Assigned to this issue: Is Chile – and other parts of Latin America –  now so strong, because of decades of socialism that redistributed public wealth among the people OR because of the more liberal, free-market policies even those socialist governments have adopted in recent years (especially Chile and Brazil)? I am with you, Robert, but one can  see it totally different like this free-market think-tank guru.

First of all, the Right lies all the time about Venezuela. It has actually been a smashing success, maybe not for the rich and the top 20%, but for everyone else it has been. It’s been a wild success story. Now, maybe if you lay the figures out, Chile looks better, but so what? Chile is just about the only place where even partway neoliberal model even works at all.

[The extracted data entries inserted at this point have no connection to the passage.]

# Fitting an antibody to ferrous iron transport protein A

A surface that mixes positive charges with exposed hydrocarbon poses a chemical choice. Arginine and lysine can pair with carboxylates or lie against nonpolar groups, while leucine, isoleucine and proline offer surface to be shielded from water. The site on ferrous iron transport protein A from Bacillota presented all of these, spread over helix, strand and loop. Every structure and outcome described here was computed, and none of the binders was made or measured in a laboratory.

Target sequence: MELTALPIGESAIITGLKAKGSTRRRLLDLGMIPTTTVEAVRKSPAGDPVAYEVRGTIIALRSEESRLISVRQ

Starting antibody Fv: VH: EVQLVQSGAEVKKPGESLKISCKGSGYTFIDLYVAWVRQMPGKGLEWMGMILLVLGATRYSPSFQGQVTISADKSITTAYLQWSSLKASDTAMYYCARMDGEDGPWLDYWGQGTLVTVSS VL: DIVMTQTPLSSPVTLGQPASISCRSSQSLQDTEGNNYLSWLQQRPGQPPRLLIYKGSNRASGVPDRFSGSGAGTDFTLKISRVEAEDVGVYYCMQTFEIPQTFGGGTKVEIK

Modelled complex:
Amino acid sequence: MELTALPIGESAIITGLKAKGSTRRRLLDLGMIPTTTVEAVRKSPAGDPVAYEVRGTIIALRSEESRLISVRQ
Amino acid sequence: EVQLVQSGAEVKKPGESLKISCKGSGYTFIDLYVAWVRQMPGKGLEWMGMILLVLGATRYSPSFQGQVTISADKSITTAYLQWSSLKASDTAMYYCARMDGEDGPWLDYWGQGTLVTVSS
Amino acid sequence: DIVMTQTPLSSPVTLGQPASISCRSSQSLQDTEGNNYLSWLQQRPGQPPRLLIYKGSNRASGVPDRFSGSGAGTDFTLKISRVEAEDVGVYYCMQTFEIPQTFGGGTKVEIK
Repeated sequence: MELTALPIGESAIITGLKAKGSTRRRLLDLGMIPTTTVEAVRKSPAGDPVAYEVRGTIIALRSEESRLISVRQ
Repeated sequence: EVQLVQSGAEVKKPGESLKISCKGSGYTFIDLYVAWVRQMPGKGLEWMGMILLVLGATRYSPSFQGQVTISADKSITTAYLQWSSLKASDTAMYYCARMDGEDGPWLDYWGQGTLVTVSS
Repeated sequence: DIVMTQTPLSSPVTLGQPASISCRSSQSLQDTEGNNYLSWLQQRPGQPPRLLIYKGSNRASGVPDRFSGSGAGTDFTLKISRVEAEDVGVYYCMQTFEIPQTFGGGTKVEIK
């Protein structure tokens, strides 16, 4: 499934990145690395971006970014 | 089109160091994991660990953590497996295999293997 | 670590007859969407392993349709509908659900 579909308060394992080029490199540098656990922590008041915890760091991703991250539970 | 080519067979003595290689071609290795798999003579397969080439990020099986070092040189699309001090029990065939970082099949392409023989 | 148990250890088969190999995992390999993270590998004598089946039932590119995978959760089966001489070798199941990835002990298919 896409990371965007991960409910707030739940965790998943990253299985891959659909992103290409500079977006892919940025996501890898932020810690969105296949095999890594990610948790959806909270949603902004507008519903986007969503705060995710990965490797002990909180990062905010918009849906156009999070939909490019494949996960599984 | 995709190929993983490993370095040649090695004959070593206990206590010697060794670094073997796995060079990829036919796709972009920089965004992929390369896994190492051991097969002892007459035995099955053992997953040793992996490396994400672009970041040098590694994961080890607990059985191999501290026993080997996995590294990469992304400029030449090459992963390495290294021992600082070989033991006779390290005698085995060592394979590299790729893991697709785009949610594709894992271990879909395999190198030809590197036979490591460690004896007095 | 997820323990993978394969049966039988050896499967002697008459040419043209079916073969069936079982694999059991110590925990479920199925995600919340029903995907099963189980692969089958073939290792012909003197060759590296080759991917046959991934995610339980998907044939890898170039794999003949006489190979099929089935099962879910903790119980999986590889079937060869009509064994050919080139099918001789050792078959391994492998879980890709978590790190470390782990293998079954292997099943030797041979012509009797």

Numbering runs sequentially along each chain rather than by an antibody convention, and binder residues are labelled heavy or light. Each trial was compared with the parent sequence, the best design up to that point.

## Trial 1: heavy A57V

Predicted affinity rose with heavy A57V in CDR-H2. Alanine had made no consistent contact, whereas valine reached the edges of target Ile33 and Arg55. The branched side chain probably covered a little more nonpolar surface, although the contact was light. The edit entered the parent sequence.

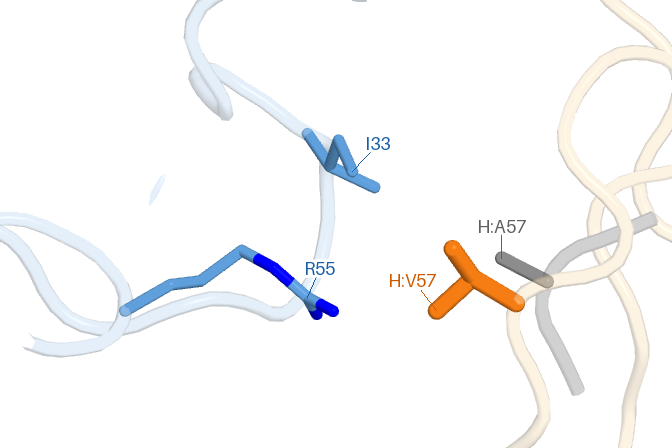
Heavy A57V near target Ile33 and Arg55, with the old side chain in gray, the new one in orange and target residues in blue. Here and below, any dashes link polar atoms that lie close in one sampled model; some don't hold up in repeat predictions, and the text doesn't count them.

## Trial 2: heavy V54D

Everywhere else on the continent, and indeed in the world, it’s caused nothing but disaster. Generally what happens is you get slow economic growth, and you have a massive redistribution of wealth from the bottom 80% to the top 20%. So neoliberalism in the US basically takes money from everyone making less than $80,000/year and gives it to the people making more than $80,000/year.

This is what neoliberalism does everywhere. Furthermore, it has dismantled health and welfare systems all over the world and the truth is it has killed millions of people due to disease, lack of medications, etc. Education systems have been dismantled. Unions are wiped out and pared way down.

The Right lies about Chile. After the coup, Pinochet called in the Chicago Boys and they implemented some of the most radical free market projects ever tried anywhere. This quickly caused an extreme economic crisis and a huge depression followed. Pinochet then threw the Chicago Boys out, reversed a lot of their crazy neoliberal stuff, and adopted a more state-centered approach to growth involving a lot of government involvement and spending.

Society then began a long, slow climb out of the horrible depression. It is the growth coming out of this Depression that the neoliberal liars refer to as “Chile Miracle.” When Pinochet left office, the economy was about where it was when Allende was in in 1973.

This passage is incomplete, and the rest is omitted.